Abstract
The paper describes a computational experiment and presents the results of numerical modeling of an axisymmetric body with an optimized shape with a minimum aerodynamic drag force as a heat sink in a convective gas flow. The resulting optimized body shape coincides with streamlines, which is the main advantage, since no separation of the flow from the surface is observed in the flow around. Thus, the entire surface area will be the effective surface area of the heat sink, unlike other known body shapes, due to which the temperature of the heat-loaded element placed in the center of the heat sink will decrease.
Highlights
Despite the seeming simplicity of external forms, flow around simple bodies is a very complex process even in isolated conditions
Numerical modeling is carried out to confirm the theoretical solution to the problem of finding the shape of an optimal aerodynamic body with a minimum aerodynamic drag, which is reduced to calculating the mathematical formula of the curve forming a given body by rotation about an axis that coincides with the direction of the flow of a given velocity, which we obtained in our work [3]

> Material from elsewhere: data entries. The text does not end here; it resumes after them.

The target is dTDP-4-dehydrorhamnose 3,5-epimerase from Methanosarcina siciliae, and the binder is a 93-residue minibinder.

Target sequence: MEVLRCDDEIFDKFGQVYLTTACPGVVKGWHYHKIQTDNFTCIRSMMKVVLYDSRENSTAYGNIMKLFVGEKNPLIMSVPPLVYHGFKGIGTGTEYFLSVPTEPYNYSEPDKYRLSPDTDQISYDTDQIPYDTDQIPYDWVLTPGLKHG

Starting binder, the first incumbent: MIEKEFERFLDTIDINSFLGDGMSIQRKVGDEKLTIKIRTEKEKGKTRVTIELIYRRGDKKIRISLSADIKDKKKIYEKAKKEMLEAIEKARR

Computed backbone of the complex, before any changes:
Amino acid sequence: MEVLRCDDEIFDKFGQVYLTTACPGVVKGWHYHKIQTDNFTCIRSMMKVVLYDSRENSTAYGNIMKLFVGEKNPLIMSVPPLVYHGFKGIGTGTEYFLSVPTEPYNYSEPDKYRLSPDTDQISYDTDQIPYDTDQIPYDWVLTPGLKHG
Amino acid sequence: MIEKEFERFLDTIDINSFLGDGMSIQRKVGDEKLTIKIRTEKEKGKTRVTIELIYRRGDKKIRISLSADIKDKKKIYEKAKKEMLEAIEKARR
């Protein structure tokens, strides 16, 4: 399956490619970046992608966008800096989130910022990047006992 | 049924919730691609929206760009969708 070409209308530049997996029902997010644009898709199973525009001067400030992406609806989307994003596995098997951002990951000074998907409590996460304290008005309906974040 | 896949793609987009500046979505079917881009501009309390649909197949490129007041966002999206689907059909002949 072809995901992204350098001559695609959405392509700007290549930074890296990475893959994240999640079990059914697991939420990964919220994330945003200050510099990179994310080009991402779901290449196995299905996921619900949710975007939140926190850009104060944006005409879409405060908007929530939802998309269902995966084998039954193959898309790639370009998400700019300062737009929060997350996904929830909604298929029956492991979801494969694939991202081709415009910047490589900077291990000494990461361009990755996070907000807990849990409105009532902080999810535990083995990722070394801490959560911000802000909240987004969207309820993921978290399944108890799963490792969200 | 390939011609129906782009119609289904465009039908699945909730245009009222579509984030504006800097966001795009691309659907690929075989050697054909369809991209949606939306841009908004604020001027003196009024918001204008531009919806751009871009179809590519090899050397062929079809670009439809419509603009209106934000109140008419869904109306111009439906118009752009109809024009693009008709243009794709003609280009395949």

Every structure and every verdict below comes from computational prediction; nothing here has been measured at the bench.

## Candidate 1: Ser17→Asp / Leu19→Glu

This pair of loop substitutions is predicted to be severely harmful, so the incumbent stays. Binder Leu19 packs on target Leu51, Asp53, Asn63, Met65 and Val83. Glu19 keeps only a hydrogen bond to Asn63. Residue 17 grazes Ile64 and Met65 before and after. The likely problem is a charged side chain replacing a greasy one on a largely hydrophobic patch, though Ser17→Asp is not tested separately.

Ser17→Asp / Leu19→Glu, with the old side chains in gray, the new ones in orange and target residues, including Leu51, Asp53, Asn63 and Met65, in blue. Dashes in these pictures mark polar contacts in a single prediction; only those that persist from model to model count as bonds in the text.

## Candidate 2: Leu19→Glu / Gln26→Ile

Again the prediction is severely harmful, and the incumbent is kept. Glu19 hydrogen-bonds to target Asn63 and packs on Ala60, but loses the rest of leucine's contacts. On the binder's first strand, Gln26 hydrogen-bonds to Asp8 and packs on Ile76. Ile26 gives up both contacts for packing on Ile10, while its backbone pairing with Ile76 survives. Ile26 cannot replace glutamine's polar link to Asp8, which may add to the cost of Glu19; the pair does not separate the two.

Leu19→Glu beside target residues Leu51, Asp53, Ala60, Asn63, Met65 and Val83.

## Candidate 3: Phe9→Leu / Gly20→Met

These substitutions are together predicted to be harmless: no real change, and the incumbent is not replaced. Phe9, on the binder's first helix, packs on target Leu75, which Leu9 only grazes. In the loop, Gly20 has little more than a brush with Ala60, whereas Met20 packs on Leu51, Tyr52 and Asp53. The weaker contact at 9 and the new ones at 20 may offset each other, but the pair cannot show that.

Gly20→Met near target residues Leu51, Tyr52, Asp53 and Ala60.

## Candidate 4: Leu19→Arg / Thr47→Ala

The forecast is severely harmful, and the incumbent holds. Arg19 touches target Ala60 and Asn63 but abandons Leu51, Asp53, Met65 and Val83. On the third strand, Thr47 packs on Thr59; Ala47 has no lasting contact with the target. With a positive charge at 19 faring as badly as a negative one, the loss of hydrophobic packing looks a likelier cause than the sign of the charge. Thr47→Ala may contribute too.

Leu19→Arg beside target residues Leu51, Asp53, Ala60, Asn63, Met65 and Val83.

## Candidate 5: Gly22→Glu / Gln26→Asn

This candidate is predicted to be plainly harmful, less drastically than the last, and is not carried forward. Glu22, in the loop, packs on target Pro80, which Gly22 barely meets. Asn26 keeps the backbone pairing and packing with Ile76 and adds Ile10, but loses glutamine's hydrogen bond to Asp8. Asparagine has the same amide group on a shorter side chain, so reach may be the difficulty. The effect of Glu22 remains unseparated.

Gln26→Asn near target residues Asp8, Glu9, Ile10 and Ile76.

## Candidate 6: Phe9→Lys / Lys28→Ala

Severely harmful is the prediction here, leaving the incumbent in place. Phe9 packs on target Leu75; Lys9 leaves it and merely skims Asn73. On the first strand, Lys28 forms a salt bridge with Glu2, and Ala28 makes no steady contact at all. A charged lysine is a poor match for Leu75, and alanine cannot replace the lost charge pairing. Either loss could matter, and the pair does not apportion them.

We present the results of numerical modeling carried out in the Ansys Fluent software product to study the temperature of a point heat-loaded element in a heat sink of an optimized shape, calculated for a given convective flow rate and, for example, a spherical one, which is notable for the minimum surface area for equal body volumes
Summary
Despite the seeming simplicity of external forms, flow around simple bodies is a very complex process even in isolated conditions. Even more complicated is the flow around and the calculation of the aerodynamic characteristics of bodies, when their simplest geometric shapes are part of even more complex shapes. In this case the mutual influence of individual parts of the body surface on each other is manifested, significantly complicating the initial picture currents. Numerical modeling is carried out to confirm the theoretical solution to the problem of finding the shape of an optimal aerodynamic body with a minimum aerodynamic drag, which is reduced to calculating the mathematical formula of the curve (streamline) forming a given body by rotation about an axis that coincides with the direction of the flow of a given velocity, which we obtained in our work [3]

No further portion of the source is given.